Who knew 35 years ago that a small software company founded in Chiyoda-ku Japan to make personal computer games would one day be responsible for some of the most popular video game franchise on the planet? Happy 35th anniversary, HAL Laboratory.
Founded on February 21, 1980, HAL Laboratory's first works were simple games for the simple computers of the time — the MSX, Commodore VIC-20 and the like.
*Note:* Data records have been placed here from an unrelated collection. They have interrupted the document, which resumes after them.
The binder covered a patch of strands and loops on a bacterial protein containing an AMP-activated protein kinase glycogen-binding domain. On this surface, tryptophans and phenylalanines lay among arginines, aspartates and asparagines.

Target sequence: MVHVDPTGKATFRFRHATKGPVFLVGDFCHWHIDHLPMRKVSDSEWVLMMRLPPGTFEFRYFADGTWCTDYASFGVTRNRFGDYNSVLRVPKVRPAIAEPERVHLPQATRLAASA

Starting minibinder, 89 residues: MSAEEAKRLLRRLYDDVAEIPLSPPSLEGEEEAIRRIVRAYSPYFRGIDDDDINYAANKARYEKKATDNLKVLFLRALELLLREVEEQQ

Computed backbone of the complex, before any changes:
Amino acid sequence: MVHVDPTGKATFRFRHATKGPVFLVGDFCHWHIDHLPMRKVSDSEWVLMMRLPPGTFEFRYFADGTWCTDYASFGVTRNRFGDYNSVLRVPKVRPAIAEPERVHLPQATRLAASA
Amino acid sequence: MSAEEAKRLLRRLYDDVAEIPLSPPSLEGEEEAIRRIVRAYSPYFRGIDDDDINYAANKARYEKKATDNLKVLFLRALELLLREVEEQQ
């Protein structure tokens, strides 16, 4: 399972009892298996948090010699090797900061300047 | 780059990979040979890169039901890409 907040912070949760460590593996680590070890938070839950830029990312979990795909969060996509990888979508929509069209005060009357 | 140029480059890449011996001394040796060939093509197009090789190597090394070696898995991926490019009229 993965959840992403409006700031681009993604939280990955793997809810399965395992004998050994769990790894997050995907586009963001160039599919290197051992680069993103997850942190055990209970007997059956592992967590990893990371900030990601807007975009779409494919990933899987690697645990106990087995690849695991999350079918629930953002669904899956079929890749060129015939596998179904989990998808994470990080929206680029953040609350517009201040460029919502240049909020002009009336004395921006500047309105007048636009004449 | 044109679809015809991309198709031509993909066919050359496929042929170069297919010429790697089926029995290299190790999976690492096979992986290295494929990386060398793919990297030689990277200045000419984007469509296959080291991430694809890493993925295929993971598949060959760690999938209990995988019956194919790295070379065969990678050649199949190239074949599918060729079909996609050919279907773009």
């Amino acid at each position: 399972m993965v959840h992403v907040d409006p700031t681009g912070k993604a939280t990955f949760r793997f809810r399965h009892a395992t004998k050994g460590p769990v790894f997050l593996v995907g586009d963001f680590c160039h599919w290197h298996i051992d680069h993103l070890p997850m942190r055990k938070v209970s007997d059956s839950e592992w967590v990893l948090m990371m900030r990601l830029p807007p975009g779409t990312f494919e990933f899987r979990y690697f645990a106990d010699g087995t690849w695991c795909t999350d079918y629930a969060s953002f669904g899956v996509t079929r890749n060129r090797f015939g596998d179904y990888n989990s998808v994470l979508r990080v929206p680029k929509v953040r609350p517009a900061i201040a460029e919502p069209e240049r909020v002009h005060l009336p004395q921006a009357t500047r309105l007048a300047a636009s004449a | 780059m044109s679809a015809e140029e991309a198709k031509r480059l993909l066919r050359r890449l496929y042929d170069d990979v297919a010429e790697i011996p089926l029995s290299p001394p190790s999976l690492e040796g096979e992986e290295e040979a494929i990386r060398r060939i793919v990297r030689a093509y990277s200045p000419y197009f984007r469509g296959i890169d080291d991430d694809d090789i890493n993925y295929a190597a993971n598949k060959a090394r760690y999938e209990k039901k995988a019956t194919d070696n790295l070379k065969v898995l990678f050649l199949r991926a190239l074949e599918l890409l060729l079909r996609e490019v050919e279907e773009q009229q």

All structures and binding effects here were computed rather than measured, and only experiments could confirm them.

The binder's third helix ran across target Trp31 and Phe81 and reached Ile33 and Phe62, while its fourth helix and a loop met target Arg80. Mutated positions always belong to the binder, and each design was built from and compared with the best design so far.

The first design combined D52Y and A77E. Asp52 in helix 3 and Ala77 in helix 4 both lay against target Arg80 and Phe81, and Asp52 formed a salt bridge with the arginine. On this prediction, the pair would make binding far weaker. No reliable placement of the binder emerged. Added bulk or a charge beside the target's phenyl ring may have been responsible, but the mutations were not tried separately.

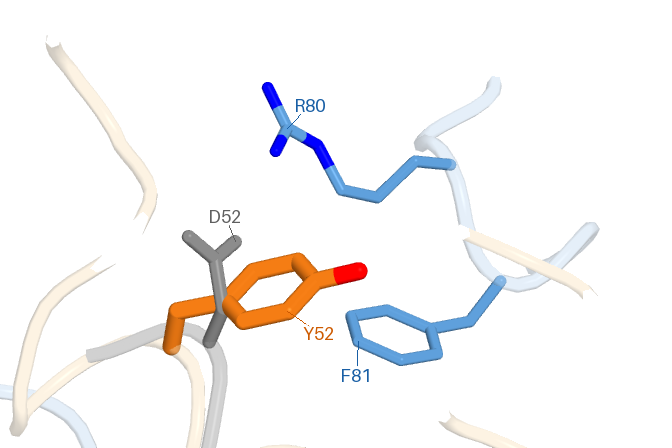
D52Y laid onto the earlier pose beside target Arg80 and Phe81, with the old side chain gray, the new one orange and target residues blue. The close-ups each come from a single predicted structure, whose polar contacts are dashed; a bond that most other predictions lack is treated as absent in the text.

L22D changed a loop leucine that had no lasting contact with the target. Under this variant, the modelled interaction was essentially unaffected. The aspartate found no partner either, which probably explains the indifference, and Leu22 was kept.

The company was either named for the computer from 2001: The Space Odyssey or because the letters (H-A-L) were one step ahead of IBM, depending on who you ask.
They worked on smaller games and arcade ports, including an infamous port of Namco's Pac-Man briefly released in the West for the Vic-20 as Jelly Monsters, until North American licence holder Atari killed it.
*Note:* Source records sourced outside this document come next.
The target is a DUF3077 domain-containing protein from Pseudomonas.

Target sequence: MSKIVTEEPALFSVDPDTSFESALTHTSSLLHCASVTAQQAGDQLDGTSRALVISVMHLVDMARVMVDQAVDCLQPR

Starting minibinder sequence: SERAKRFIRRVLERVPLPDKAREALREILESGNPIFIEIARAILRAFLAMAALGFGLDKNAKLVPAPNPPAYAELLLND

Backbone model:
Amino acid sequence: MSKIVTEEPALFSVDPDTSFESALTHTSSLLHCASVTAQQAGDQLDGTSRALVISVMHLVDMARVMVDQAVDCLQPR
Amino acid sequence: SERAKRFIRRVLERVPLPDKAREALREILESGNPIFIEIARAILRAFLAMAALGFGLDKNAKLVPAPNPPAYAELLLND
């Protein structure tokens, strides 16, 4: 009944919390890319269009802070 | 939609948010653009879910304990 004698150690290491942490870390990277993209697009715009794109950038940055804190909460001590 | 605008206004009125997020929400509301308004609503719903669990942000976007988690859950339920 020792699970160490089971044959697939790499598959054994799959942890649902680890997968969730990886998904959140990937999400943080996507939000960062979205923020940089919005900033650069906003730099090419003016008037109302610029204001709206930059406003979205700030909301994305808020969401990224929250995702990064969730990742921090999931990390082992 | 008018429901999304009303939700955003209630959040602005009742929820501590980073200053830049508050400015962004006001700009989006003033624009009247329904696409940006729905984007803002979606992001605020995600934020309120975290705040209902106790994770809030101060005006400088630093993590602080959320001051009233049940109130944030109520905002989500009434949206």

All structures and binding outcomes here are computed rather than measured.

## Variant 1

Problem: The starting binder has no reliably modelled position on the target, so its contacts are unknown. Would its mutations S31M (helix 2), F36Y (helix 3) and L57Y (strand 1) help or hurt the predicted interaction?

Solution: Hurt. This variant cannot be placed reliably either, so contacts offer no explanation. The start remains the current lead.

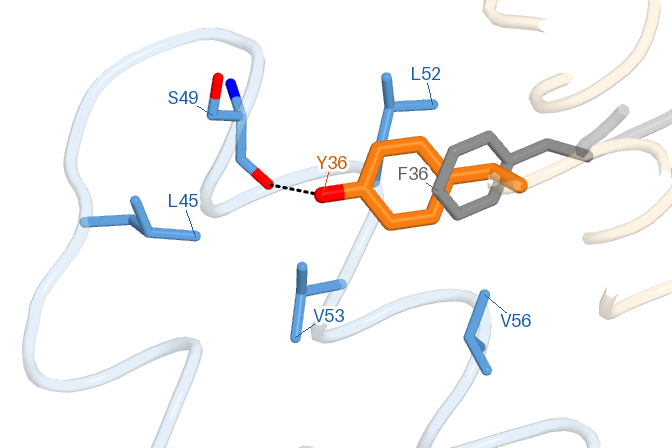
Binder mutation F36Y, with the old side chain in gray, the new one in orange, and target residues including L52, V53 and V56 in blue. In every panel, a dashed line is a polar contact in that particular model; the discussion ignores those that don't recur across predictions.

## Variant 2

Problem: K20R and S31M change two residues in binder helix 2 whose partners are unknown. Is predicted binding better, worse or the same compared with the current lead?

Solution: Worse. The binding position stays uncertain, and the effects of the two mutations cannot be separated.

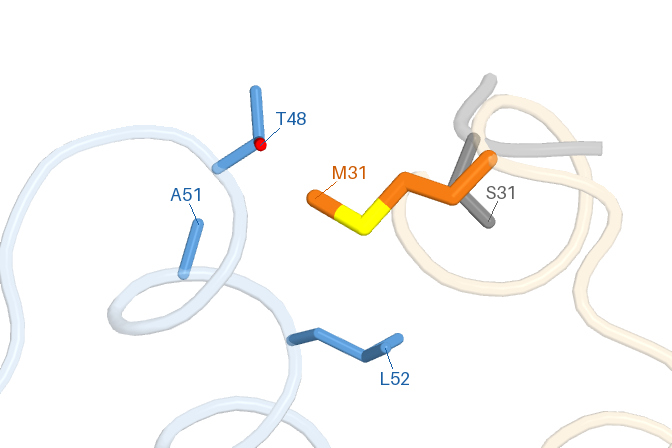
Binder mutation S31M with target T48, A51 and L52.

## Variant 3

When the Nintendo Family Computer System came along in 1983, HAL Laboratories was there, porting its PC-based Eggerland series over as Adventures of Lolo, crafting original titles and creating licensed games like the Japan-only New Ghostbusters II.
HAL was incredibly busy in the first twelve years of its existence, but for many its real history starts in 1992, when a then-white puffball made his debut in Kirby's Dream Land. That same year Nintendo invested heavily in the development studio, inexorably linking the two companies, making HAL as close to a subsidiary as possible without actually being one.
From then on HAL Laboratory, now under the leadership of president Saturo Iwata, was effectively a second-party (exclusive third-party) Nintendo developer. They co-developed Mother 2, aka Earthbound. They made Sim games for the Nintendo 64. The worked on classics like Pokemon Snap and Pokemon Stadium.
Perhaps most importantly, they turned a generic four-player fighting game being worked on by Masahiro Sakurai into a brawler featuring Nintendo characters, creating a working demo prior to receiving Nintendo's blessing. They made Super Smash Bros. you guys.
35 years after its founding, HAL Laboratories has just released the latest in the long line of Kirby games, and the company's former president is the president and CEO of Nintendo and the CEO of Nintendo of America.
Not bad for a company founded to make primitive PC games, right?